-------- RECORDS PROVIDED --------

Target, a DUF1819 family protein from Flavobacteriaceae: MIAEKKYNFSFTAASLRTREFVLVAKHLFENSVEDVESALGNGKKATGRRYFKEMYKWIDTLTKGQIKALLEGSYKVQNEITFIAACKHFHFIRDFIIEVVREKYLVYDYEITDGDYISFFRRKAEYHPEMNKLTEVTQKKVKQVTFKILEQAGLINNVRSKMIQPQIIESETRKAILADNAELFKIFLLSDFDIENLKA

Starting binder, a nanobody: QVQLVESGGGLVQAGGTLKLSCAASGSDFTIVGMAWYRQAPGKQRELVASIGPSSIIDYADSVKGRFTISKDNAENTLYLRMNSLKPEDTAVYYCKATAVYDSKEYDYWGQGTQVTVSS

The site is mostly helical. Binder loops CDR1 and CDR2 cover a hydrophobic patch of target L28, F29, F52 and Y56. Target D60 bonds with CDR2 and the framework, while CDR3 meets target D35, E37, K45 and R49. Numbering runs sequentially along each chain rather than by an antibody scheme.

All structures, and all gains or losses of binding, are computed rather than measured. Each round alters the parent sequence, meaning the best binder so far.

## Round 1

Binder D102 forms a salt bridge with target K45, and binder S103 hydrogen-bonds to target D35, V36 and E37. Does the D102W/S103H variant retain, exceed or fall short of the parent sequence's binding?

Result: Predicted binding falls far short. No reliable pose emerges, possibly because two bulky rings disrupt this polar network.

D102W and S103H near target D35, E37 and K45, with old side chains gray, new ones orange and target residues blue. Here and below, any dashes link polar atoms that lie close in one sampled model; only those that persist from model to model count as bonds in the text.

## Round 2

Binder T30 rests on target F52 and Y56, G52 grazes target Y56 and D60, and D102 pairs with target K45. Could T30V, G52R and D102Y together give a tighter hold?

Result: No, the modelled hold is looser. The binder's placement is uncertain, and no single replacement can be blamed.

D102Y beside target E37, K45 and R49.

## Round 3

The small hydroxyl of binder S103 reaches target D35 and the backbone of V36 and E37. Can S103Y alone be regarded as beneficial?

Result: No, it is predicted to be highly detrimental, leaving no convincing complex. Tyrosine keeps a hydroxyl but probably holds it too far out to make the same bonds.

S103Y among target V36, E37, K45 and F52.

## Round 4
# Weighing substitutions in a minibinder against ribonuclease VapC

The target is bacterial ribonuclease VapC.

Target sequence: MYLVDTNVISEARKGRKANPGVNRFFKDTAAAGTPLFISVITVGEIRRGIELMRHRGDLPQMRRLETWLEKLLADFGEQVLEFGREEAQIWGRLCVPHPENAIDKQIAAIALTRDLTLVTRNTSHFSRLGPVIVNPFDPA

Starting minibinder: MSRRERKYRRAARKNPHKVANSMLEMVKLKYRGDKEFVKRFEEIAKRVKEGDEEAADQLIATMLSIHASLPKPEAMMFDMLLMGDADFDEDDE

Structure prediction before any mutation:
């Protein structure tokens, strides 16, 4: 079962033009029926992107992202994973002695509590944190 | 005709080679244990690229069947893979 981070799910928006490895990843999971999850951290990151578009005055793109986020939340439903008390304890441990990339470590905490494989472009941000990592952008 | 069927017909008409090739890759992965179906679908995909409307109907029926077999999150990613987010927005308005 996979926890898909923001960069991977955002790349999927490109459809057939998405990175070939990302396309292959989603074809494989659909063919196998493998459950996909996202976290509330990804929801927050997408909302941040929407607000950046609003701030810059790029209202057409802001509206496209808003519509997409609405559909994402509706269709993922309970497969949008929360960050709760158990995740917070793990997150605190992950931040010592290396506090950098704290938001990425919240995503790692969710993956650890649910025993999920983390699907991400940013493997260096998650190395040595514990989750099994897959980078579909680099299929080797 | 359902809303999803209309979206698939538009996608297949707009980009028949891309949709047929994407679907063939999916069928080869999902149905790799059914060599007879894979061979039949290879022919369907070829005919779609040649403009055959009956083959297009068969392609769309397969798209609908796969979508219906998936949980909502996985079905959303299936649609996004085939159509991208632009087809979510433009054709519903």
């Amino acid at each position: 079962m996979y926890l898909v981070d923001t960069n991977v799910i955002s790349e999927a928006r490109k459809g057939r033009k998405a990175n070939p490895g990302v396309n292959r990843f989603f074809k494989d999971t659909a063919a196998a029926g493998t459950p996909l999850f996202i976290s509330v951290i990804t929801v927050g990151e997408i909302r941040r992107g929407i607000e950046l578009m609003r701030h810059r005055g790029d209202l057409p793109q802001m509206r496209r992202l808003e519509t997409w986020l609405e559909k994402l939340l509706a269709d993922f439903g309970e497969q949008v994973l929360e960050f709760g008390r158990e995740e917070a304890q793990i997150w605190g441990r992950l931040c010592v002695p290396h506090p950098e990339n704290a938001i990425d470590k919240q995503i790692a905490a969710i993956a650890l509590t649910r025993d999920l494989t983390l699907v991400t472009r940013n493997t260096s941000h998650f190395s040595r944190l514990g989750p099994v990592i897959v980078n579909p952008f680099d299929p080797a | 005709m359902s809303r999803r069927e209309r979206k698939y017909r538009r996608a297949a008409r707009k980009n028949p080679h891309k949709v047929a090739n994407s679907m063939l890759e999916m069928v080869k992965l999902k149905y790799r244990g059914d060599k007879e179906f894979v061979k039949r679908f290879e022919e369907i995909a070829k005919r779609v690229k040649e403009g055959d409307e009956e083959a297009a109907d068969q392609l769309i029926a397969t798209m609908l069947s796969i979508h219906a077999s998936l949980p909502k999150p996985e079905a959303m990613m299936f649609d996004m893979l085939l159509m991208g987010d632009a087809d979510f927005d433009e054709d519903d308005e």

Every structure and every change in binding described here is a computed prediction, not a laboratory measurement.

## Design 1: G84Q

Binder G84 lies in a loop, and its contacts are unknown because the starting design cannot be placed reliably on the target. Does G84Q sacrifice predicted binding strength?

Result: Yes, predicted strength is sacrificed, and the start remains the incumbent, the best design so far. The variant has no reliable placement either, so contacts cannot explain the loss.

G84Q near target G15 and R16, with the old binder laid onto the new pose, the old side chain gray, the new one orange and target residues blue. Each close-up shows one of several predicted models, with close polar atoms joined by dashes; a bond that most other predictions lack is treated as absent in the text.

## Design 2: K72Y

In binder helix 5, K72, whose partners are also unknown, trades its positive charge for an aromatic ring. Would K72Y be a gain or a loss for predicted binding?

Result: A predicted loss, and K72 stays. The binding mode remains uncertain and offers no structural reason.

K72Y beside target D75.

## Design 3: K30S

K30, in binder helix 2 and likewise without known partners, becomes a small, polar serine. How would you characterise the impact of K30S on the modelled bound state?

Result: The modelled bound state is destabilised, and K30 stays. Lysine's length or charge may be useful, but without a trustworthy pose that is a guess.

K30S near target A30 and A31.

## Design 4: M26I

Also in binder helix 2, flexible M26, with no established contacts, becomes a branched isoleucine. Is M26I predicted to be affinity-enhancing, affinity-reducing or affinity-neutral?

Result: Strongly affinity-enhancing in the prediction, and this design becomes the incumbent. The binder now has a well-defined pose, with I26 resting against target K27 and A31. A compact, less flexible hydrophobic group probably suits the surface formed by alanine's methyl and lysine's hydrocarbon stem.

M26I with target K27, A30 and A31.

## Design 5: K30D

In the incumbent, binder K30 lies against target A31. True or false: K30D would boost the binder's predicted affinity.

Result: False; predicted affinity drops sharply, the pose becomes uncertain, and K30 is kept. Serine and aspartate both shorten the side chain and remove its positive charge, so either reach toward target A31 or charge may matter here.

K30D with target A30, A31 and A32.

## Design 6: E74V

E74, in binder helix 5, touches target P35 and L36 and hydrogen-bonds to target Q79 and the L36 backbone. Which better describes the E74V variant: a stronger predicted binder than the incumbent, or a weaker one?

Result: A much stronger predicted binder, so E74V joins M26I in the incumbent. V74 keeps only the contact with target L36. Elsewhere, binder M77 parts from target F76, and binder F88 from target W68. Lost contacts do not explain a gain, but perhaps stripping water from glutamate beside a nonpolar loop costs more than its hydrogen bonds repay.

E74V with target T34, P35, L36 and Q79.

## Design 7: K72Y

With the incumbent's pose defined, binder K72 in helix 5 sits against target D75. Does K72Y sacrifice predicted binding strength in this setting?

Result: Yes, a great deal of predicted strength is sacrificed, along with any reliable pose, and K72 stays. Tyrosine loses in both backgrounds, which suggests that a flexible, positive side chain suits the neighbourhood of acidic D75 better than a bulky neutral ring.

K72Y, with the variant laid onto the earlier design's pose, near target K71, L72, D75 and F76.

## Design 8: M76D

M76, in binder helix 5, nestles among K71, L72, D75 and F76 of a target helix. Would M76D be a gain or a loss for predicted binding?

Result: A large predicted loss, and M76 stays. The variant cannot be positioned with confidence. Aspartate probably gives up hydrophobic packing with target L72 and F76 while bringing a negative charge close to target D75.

--------

* **WORK INSTRUCTION**
Return nothing but the lines from the top of the records above through the line that has "Starting binder, a". Keep each one exact.

* **TASK OUTPUT**
Target, a DUF1819 family protein from Flavobacteriaceae: MIAEKKYNFSFTAASLRTREFVLVAKHLFENSVEDVESALGNGKKATGRRYFKEMYKWIDTLTKGQIKALLEGSYKVQNEITFIAACKHFHFIRDFIIEVVREKYLVYDYEITDGDYISFFRRKAEYHPEMNKLTEVTQKKVKQVTFKILEQAGLINNVRSKMIQPQIIESETRKAILADNAELFKIFLLSDFDIENLKA

Starting binder, a nanobody: QVQLVESGGGLVQAGGTLKLSCAASGSDFTIVGMAWYRQAPGKQRELVASIGPSSIIDYADSVKGRFTISKDNAENTLYLRMNSLKPEDTAVYYCKATAVYDSKEYDYWGQGTQVTVSS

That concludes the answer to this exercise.